--- Dataset extract ---

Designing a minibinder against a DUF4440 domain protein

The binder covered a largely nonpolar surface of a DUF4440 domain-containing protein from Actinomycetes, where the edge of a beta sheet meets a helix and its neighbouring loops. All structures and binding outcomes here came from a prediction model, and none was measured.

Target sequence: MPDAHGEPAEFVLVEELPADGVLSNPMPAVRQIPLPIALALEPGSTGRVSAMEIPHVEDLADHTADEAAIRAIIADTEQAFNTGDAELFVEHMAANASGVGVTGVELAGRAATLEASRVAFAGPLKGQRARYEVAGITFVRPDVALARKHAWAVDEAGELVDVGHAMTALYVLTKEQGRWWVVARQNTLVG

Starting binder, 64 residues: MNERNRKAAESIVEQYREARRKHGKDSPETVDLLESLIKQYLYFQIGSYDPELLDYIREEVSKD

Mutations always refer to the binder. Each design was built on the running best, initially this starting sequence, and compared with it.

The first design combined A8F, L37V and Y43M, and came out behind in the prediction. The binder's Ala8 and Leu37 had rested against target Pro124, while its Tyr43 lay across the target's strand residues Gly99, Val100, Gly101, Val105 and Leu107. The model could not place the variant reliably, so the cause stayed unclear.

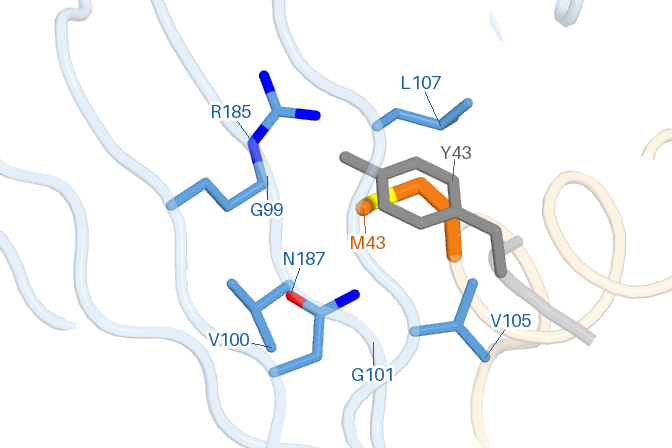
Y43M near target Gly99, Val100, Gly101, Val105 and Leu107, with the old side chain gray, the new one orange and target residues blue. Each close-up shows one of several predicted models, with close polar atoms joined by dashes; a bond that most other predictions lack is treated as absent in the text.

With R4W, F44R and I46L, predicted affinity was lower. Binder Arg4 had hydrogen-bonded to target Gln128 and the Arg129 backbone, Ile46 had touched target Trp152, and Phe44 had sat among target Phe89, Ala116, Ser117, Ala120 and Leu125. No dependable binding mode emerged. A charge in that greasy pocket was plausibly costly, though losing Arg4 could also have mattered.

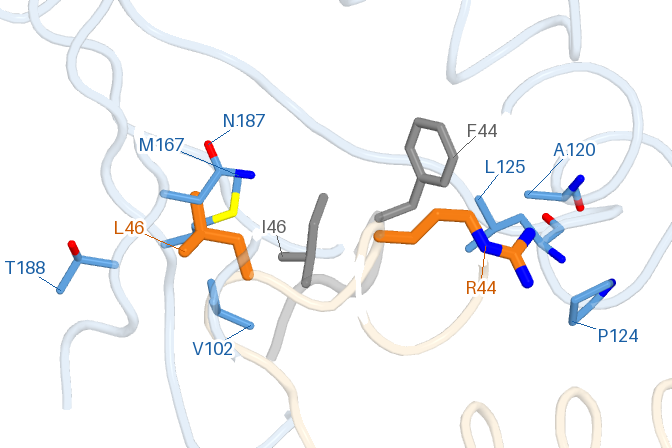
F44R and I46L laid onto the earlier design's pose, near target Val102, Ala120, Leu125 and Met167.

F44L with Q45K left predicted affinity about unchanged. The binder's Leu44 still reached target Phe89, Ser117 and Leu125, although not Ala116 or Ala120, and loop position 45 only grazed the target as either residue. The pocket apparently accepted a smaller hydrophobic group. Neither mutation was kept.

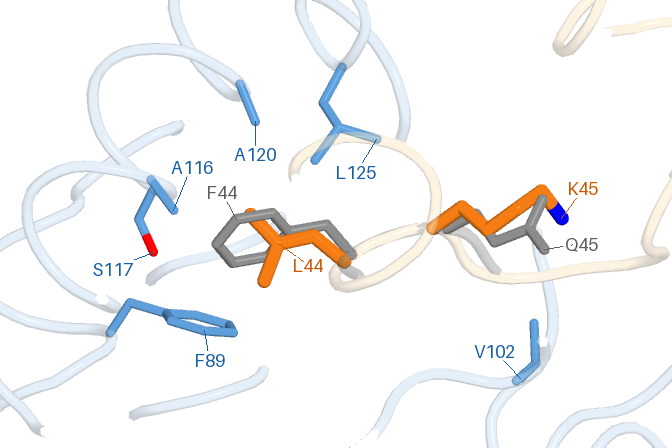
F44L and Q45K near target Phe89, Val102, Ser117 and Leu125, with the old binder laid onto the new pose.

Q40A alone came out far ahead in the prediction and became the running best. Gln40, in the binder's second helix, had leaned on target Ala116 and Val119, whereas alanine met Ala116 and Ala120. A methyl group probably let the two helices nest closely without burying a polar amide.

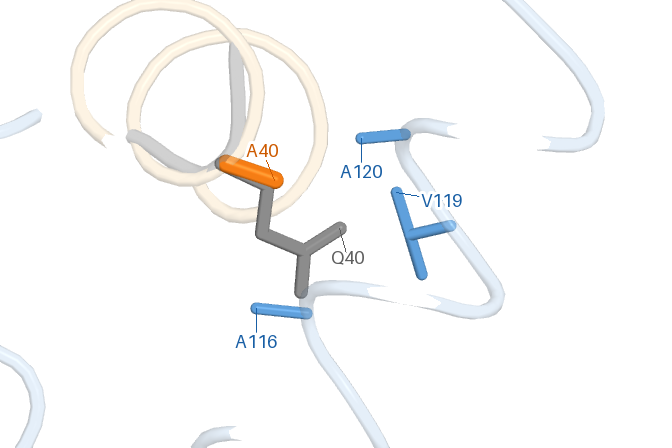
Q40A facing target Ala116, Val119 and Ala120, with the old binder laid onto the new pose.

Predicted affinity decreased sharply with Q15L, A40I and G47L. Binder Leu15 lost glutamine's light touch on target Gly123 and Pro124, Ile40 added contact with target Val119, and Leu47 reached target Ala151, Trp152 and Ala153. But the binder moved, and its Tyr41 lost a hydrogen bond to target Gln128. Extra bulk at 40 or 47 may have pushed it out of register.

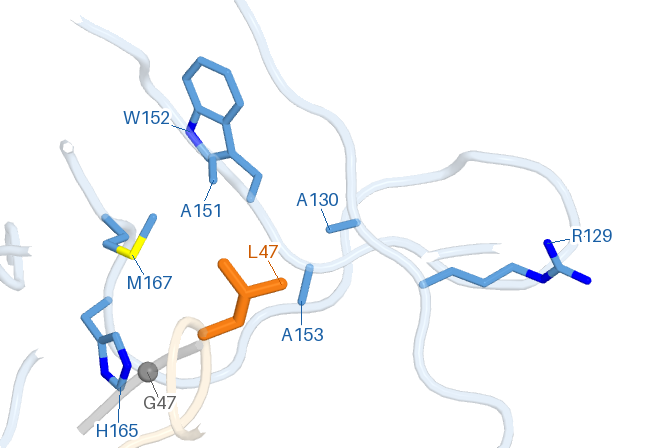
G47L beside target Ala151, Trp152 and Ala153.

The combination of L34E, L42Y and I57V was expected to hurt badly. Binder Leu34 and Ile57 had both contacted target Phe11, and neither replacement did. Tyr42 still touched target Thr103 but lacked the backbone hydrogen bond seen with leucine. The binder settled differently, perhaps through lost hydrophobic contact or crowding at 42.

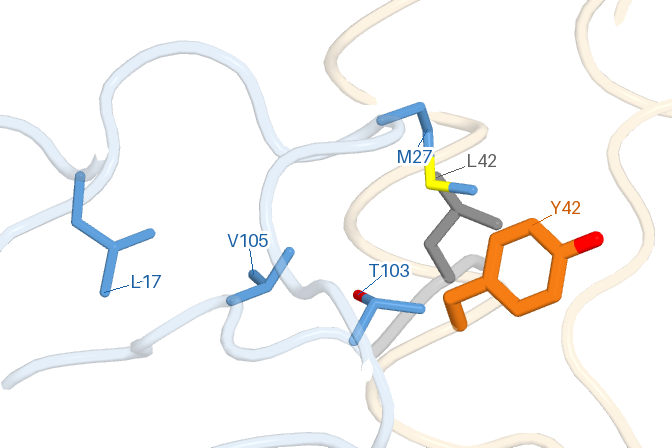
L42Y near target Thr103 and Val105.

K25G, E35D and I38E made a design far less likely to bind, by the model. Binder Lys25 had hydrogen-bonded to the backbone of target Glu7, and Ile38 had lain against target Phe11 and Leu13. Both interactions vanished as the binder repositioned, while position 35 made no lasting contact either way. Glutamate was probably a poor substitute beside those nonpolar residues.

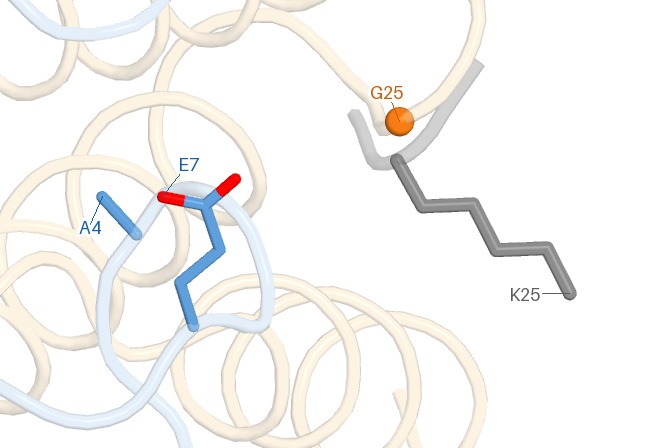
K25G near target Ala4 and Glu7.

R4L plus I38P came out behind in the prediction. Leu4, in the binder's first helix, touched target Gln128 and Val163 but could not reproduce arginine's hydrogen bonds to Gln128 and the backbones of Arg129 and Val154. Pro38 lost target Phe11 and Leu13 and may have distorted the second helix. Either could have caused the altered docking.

---

Problem » The reply should hold every line of the records unchanged and no pictures.

Exercise response »
Designing a minibinder against a DUF4440 domain protein

The binder covered a largely nonpolar surface of a DUF4440 domain-containing protein from Actinomycetes, where the edge of a beta sheet meets a helix and its neighbouring loops. All structures and binding outcomes here came from a prediction model, and none was measured.

Target sequence: MPDAHGEPAEFVLVEELPADGVLSNPMPAVRQIPLPIALALEPGSTGRVSAMEIPHVEDLADHTADEAAIRAIIADTEQAFNTGDAELFVEHMAANASGVGVTGVELAGRAATLEASRVAFAGPLKGQRARYEVAGITFVRPDVALARKHAWAVDEAGELVDVGHAMTALYVLTKEQGRWWVVARQNTLVG

Starting binder, 64 residues: MNERNRKAAESIVEQYREARRKHGKDSPETVDLLESLIKQYLYFQIGSYDPELLDYIREEVSKD

Mutations always refer to the binder. Each design was built on the running best, initially this starting sequence, and compared with it.

The first design combined A8F, L37V and Y43M, and came out behind in the prediction. The binder's Ala8 and Leu37 had rested against target Pro124, while its Tyr43 lay across the target's strand residues Gly99, Val100, Gly101, Val105 and Leu107. The model could not place the variant reliably, so the cause stayed unclear.

Y43M near target Gly99, Val100, Gly101, Val105 and Leu107, with the old side chain gray, the new one orange and target residues blue. Each close-up shows one of several predicted models, with close polar atoms joined by dashes; a bond that most other predictions lack is treated as absent in the text.

With R4W, F44R and I46L, predicted affinity was lower. Binder Arg4 had hydrogen-bonded to target Gln128 and the Arg129 backbone, Ile46 had touched target Trp152, and Phe44 had sat among target Phe89, Ala116, Ser117, Ala120 and Leu125. No dependable binding mode emerged. A charge in that greasy pocket was plausibly costly, though losing Arg4 could also have mattered.

F44R and I46L laid onto the earlier design's pose, near target Val102, Ala120, Leu125 and Met167.

F44L with Q45K left predicted affinity about unchanged. The binder's Leu44 still reached target Phe89, Ser117 and Leu125, although not Ala116 or Ala120, and loop position 45 only grazed the target as either residue. The pocket apparently accepted a smaller hydrophobic group. Neither mutation was kept.

F44L and Q45K near target Phe89, Val102, Ser117 and Leu125, with the old binder laid onto the new pose.

Q40A alone came out far ahead in the prediction and became the running best. Gln40, in the binder's second helix, had leaned on target Ala116 and Val119, whereas alanine met Ala116 and Ala120. A methyl group probably let the two helices nest closely without burying a polar amide.

Q40A facing target Ala116, Val119 and Ala120, with the old binder laid onto the new pose.

Predicted affinity decreased sharply with Q15L, A40I and G47L. Binder Leu15 lost glutamine's light touch on target Gly123 and Pro124, Ile40 added contact with target Val119, and Leu47 reached target Ala151, Trp152 and Ala153. But the binder moved, and its Tyr41 lost a hydrogen bond to target Gln128. Extra bulk at 40 or 47 may have pushed it out of register.

G47L beside target Ala151, Trp152 and Ala153.

The combination of L34E, L42Y and I57V was expected to hurt badly. Binder Leu34 and Ile57 had both contacted target Phe11, and neither replacement did. Tyr42 still touched target Thr103 but lacked the backbone hydrogen bond seen with leucine. The binder settled differently, perhaps through lost hydrophobic contact or crowding at 42.

L42Y near target Thr103 and Val105.

K25G, E35D and I38E made a design far less likely to bind, by the model. Binder Lys25 had hydrogen-bonded to the backbone of target Glu7, and Ile38 had lain against target Phe11 and Leu13. Both interactions vanished as the binder repositioned, while position 35 made no lasting contact either way. Glutamate was probably a poor substitute beside those nonpolar residues.

K25G near target Ala4 and Glu7.

R4L plus I38P came out behind in the prediction. Leu4, in the binder's first helix, touched target Gln128 and Val163 but could not reproduce arginine's hydrogen bonds to Gln128 and the backbones of Arg129 and Val154. Pro38 lost target Phe11 and Leu13 and may have distorted the second helix. Either could have caused the altered docking.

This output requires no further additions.